LME three-month zinc held steady at $3,565/mt through Friday's session, one of the few base metals to avoid a weekly decline. The resilience is attributed to concentrate market tightness, which is constraining refined output and keeping inventories on a downward trajectory.

Spot treatment charges for zinc concentrate fell to $65/dmt this week, down from $80/dmt at the start of May. The squeeze reflects declining mine output from key sources: Glencore's Lady Loretta mine in Australia is ramping down, and several Peruvian operations faced output disruptions from labor actions.

The TC compression is hitting Chinese and Korean smelters hardest. Korea Zinc, the world's largest zinc smelter, announced a 5% run-rate reduction for Q3, citing concentrate availability. Chinese smelters are paying spot TC rates below their breakeven of approximately $70/dmt, putting margins under pressure.

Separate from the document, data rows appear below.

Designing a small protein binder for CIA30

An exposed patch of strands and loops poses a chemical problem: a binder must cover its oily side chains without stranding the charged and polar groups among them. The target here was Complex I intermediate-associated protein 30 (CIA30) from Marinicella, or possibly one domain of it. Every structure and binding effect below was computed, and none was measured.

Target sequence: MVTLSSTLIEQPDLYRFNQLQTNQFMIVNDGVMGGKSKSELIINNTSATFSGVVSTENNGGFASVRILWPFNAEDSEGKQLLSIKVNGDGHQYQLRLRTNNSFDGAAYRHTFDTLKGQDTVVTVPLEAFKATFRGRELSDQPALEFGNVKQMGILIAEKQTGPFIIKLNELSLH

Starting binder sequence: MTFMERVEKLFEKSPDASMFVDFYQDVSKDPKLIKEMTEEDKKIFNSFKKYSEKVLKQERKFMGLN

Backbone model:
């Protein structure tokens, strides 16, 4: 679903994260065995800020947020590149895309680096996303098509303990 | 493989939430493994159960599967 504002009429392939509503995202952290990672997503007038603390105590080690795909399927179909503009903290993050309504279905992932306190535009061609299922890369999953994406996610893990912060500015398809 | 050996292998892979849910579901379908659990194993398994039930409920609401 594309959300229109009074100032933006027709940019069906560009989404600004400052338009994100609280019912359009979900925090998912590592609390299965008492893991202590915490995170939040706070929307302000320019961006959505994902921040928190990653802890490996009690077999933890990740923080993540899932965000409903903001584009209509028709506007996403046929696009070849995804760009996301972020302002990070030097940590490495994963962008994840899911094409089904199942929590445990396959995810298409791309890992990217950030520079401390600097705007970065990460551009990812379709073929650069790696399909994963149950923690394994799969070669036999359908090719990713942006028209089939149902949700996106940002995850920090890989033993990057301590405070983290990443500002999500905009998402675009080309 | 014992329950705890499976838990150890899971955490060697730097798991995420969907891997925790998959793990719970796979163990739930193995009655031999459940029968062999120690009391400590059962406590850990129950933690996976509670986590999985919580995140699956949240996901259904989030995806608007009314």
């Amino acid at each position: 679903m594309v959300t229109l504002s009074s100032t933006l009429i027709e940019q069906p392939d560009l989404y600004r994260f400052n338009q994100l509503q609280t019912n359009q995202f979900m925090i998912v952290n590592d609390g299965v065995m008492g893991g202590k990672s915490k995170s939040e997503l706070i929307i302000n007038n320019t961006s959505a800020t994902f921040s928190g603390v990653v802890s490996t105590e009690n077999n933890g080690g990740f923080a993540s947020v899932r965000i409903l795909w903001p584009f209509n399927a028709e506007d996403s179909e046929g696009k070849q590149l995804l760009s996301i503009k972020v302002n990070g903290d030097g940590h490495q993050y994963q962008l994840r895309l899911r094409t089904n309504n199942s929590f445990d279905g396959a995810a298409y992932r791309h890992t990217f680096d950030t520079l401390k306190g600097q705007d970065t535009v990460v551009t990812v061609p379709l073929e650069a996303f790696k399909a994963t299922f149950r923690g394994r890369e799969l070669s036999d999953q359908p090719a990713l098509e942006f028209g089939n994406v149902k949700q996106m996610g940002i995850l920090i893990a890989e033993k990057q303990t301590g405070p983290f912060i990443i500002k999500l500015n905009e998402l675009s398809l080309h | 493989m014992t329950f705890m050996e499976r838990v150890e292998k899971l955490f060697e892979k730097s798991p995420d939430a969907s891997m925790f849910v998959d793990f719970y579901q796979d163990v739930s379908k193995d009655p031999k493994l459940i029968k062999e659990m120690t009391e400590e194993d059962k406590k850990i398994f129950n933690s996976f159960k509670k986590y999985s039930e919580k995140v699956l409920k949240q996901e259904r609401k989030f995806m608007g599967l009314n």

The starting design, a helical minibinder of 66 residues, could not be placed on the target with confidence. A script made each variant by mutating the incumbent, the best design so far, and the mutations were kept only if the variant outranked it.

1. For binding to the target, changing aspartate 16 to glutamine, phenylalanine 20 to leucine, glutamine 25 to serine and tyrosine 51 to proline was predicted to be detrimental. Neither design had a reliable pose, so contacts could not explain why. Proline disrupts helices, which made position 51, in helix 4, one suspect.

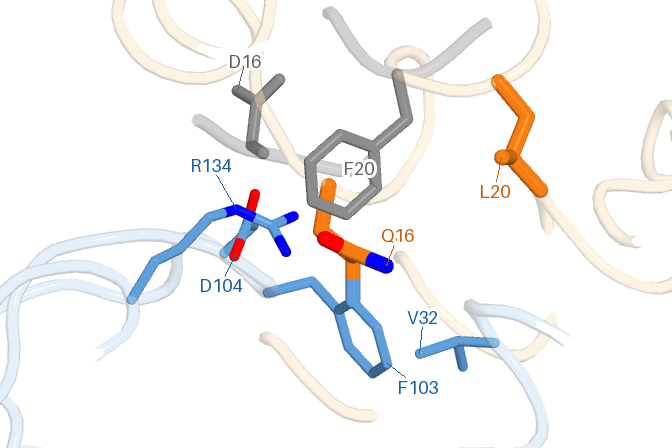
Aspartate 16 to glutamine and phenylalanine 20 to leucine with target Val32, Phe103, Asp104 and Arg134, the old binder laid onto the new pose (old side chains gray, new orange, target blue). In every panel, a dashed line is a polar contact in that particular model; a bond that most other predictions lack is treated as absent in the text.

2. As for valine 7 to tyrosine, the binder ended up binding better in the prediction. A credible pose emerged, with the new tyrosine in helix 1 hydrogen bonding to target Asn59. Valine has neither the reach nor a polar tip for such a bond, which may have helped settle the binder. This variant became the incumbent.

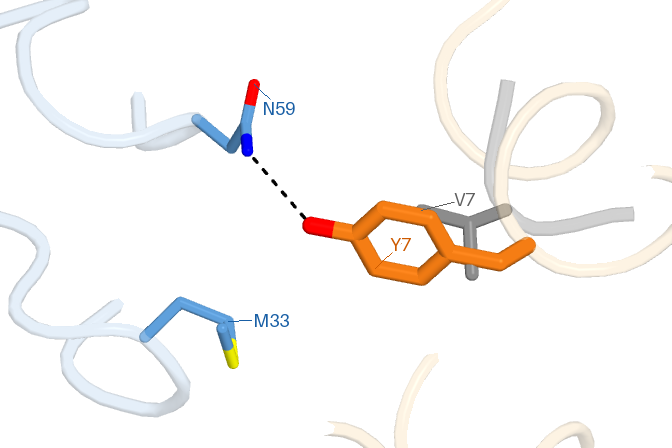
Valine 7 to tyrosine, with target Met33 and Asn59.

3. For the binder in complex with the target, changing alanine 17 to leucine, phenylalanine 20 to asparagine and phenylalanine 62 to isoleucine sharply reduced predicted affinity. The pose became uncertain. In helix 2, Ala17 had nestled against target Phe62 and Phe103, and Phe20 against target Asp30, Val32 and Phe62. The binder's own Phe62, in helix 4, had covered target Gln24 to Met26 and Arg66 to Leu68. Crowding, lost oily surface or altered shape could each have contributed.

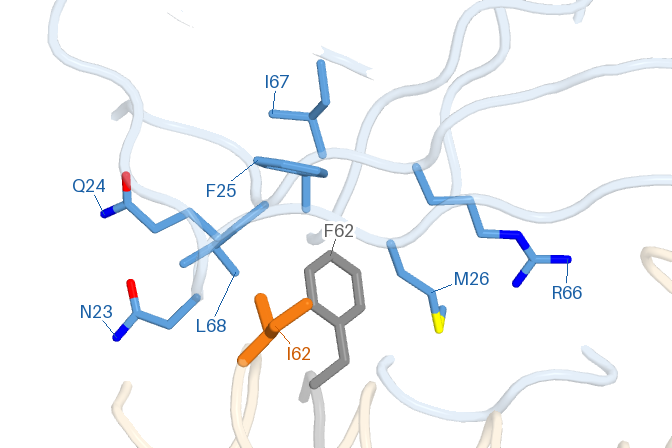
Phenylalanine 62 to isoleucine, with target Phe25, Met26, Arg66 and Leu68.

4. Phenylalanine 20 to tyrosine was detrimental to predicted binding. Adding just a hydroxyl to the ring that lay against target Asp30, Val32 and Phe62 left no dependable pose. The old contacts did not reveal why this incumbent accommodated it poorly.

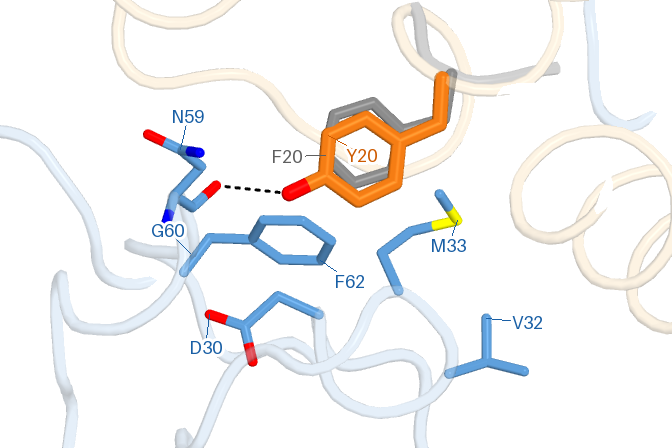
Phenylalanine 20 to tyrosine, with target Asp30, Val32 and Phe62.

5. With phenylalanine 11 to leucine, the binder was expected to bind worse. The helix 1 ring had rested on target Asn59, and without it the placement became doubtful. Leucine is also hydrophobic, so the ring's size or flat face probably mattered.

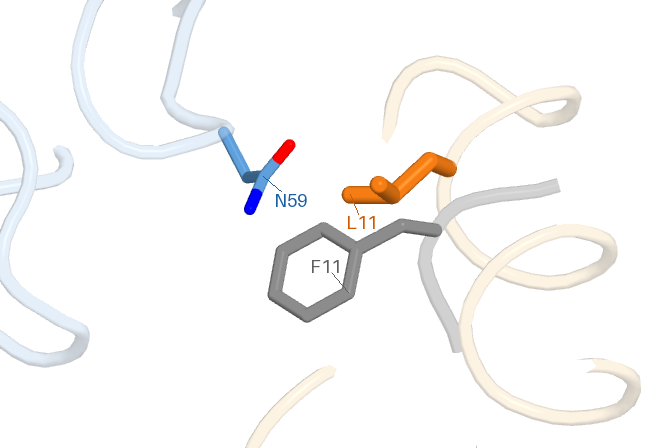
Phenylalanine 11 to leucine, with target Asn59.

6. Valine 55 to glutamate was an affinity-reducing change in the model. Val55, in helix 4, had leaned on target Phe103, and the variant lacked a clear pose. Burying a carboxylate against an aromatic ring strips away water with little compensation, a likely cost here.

LME zinc inventories fell 1.2% on the week to 218,000 tonnes, reversing three weeks of modest builds. Canceled warrants rose to 22% of total, signaling that material is being earmarked for physical delivery. The largest draws were in New Orleans and Antwerp.

What this means for buyers

Zinc's supply-side tightness provides a floor near $3,500. Buyers should use dips to $3,450-3,500 as buying opportunities for Q3 coverage. The concentrate squeeze takes 2-3 months to impact refined output, so the tightness is likely to persist into September.